As shown in FIGS. 1 to 6, 11 and 12, the microswitch 1 includes a tension coil spring (or tension spring) 8. The tension coil spring 8 has hook portions 8a, 8b for engagement at both ends thereof. The hook portion 8a of the tension coil spring 8 is engaged with a protruding portion 60a for engagement (see FIG. 12) provided on one end side of the movable member 6 and the hook portion 8b is engaged with a protruding portion 70a for engagement (see FIG. 12) provided on the other end side of the actuator 7. Thereby, the tensile force of the tension coil spring 8 is imparted between one end side of the movable member 6 and the other end side of the actuator 7.

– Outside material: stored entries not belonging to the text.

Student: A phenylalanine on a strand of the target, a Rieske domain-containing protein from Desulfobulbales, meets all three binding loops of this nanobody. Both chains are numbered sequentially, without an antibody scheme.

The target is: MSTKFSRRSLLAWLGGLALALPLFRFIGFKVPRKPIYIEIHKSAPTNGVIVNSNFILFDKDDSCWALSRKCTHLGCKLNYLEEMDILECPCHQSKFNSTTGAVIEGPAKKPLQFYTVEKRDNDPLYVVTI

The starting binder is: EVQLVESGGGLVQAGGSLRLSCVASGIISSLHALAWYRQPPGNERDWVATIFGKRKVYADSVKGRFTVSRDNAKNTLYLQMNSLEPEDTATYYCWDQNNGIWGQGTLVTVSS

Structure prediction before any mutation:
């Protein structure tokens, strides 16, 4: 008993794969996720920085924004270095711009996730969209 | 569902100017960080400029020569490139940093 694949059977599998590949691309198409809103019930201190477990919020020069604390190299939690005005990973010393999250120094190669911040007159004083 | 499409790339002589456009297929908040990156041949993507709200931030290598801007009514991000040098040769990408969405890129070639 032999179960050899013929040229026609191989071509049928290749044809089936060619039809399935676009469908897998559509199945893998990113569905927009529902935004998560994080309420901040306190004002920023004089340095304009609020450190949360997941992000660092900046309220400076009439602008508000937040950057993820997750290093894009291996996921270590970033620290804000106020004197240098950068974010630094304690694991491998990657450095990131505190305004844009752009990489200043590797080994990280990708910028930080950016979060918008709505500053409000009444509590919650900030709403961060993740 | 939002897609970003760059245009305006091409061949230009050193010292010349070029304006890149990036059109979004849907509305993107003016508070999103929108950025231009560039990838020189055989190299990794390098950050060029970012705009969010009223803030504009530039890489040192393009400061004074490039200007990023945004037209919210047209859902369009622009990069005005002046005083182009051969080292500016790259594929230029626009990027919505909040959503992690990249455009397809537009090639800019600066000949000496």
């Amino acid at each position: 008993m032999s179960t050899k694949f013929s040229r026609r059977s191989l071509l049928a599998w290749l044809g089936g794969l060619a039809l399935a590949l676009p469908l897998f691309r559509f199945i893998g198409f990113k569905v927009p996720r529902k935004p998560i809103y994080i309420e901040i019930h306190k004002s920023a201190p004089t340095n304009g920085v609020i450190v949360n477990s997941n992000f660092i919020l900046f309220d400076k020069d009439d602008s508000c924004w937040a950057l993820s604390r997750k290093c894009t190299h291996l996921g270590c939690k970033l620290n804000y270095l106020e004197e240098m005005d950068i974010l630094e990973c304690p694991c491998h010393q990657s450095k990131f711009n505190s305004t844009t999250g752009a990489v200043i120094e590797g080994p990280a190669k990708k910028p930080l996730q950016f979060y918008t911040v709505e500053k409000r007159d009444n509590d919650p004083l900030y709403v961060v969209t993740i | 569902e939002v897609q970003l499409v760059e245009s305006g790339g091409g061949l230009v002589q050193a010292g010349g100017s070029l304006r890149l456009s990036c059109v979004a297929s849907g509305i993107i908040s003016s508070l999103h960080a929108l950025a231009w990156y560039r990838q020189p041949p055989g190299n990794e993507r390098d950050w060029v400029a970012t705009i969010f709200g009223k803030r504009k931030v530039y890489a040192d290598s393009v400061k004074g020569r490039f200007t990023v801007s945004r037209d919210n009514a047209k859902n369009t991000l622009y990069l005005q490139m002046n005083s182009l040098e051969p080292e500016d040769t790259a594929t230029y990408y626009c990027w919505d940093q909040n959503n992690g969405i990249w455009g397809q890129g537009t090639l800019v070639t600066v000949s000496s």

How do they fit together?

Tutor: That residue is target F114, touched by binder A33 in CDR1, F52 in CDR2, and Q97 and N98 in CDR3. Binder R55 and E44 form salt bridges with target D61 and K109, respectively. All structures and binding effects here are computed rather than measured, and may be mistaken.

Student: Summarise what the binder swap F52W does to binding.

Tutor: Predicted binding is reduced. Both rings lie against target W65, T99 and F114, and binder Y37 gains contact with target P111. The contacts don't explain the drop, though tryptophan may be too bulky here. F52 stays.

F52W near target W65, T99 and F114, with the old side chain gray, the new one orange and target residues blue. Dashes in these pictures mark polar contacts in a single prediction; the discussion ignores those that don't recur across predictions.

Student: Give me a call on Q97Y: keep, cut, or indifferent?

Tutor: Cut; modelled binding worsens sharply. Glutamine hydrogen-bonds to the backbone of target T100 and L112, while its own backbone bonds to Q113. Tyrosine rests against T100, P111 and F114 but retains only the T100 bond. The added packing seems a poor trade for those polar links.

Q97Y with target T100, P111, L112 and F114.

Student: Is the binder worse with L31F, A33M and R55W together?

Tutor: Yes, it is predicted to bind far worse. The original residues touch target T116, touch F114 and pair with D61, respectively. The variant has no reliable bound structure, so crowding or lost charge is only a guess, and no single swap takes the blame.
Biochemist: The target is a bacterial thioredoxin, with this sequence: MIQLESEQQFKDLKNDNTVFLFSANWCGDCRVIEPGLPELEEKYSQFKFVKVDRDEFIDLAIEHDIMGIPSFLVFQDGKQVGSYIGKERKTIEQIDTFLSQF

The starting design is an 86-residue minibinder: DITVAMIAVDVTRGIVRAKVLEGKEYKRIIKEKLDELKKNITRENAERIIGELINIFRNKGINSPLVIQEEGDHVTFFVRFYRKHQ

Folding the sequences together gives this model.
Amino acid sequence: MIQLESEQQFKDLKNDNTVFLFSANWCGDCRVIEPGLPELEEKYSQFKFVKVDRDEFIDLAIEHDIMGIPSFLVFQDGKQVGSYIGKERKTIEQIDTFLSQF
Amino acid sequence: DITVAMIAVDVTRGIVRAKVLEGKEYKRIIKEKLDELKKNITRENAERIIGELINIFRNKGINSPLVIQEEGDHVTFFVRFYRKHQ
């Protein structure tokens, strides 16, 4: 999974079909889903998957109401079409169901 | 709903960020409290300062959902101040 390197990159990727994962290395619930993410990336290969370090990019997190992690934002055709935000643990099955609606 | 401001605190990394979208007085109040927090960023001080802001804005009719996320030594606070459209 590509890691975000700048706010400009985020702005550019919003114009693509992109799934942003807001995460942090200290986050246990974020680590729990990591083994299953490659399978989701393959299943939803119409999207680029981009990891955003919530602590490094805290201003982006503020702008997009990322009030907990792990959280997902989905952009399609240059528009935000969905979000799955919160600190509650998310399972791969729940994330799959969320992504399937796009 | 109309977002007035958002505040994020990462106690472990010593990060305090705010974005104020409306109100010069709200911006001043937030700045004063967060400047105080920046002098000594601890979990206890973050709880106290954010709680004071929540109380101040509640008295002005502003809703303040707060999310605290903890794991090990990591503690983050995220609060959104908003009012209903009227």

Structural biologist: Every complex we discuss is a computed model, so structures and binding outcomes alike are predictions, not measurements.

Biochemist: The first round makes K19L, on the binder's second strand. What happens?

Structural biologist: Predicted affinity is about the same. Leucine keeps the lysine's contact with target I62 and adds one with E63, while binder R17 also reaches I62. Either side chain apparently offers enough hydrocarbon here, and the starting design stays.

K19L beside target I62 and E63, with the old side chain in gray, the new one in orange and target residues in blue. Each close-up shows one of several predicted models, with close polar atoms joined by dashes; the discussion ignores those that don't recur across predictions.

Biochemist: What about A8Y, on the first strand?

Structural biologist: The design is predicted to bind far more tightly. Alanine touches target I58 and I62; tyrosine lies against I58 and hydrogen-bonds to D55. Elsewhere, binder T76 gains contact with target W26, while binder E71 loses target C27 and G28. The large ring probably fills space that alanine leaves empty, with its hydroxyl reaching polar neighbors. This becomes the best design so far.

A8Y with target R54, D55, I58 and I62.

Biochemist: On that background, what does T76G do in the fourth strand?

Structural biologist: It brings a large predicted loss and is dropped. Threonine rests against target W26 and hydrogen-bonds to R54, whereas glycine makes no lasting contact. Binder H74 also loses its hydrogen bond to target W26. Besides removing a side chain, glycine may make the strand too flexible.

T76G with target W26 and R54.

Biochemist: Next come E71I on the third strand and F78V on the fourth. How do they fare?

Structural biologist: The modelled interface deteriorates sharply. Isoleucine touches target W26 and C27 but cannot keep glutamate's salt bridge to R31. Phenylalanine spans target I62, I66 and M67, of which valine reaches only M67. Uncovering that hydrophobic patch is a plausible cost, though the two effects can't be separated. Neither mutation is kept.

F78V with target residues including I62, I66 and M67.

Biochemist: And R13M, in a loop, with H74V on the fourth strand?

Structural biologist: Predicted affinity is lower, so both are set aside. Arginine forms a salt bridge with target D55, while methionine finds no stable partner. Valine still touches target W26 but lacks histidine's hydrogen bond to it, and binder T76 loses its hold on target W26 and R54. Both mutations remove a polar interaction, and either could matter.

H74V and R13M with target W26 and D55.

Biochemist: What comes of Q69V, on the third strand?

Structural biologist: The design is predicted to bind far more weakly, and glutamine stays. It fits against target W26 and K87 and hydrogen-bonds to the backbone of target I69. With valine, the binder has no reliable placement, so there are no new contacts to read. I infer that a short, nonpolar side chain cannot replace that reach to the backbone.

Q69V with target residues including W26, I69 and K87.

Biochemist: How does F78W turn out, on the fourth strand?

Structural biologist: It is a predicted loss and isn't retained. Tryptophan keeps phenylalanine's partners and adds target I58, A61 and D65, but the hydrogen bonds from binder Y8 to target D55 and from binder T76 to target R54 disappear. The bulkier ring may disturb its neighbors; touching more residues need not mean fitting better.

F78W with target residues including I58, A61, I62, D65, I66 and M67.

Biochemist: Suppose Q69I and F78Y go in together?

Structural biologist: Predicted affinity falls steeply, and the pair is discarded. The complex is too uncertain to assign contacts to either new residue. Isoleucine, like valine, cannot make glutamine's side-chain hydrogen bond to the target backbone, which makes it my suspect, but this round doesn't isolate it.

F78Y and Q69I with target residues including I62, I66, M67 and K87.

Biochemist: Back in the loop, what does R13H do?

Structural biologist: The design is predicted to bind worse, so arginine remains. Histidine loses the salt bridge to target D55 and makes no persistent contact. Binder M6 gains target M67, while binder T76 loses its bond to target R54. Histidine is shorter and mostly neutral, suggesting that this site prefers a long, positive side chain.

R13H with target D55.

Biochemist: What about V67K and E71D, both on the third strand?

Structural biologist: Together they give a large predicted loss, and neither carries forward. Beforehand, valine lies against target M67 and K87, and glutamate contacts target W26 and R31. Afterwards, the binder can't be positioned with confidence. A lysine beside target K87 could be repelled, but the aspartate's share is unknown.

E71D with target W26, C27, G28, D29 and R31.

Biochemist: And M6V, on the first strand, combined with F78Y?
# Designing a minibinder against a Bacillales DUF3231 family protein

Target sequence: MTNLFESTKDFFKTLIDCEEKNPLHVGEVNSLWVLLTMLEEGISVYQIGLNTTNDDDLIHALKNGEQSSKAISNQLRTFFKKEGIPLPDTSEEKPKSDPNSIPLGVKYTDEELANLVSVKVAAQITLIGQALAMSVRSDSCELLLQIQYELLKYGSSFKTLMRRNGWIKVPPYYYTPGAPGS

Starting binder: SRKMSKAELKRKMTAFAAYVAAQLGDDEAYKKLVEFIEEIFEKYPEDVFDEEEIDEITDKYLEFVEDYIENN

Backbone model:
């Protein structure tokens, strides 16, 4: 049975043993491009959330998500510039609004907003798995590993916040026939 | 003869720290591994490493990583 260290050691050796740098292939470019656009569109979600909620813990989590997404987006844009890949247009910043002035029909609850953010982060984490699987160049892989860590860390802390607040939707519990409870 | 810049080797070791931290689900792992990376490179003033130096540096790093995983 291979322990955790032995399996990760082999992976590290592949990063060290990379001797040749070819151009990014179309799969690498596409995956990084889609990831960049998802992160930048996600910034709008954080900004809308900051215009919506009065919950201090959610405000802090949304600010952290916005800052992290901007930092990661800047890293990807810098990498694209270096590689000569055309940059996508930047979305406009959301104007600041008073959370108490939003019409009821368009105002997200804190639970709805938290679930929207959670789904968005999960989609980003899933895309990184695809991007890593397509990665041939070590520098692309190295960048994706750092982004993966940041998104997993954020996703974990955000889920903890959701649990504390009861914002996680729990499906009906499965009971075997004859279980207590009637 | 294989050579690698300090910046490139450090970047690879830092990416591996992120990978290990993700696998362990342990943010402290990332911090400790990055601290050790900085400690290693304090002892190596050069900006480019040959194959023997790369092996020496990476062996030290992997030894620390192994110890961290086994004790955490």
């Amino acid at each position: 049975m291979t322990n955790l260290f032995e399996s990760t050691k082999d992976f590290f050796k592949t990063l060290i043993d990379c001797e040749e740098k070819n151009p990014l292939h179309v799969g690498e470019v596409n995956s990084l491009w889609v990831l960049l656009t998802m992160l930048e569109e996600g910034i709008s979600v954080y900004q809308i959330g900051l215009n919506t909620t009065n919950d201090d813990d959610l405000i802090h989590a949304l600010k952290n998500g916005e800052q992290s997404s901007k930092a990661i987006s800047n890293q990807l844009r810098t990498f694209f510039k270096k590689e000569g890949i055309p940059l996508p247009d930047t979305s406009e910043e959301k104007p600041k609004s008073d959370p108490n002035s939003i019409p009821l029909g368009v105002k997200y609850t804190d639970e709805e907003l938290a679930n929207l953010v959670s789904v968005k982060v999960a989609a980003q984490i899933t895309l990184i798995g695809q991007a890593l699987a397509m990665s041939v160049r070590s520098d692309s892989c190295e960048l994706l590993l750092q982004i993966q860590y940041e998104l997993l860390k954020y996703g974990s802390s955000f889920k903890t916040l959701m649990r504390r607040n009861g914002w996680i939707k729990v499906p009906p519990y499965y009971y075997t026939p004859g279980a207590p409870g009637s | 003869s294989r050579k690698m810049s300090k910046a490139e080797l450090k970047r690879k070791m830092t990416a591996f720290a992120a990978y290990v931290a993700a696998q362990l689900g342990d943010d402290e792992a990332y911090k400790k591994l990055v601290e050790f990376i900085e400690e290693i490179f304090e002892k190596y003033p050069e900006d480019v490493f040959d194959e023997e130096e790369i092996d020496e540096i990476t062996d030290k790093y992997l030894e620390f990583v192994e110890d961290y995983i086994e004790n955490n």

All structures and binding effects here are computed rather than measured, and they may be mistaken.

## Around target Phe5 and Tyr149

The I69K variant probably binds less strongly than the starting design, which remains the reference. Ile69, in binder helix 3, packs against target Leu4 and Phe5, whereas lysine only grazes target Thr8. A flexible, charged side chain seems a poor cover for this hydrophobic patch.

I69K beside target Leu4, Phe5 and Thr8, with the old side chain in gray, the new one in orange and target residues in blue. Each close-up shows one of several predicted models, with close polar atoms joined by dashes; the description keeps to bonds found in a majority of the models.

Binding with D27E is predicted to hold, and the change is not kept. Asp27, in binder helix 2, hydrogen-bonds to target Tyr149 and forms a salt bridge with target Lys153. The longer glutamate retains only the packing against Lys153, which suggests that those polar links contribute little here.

As shown in FIGS. 11, one end of the tension coil spring 8 is disposed between the first pillar member 30A and the second pillar member 30B of the support frame 30. That is, the first and second pillar members 30A, 30B of the support frame 30 are disposed on opposite ends of the tension coil spring 8. Also, as shown in FIG. 12, the actuator 7 includes a pair of projecting portions 7c, 7d that project upwardly at a longitudinally central potion of the actuator 7. On the other hand, as shown in FIG. 13, the first and second pillar members 30A, 30B of the support frame 30 have engagement recesses 30A₄, 30B₄ formed on the respective inside sidewall surfaces of the first and second pillar members 30A, 30B. The projecting portions 7c, 7d of the actuator 7 are respectively engaged with the engagement recesses 30A₄, 30B₄ of the first and second pillar members 30A, 30B of the support frame 30 (see FIG. 10), thus restricting an upward movement of the actuator 7.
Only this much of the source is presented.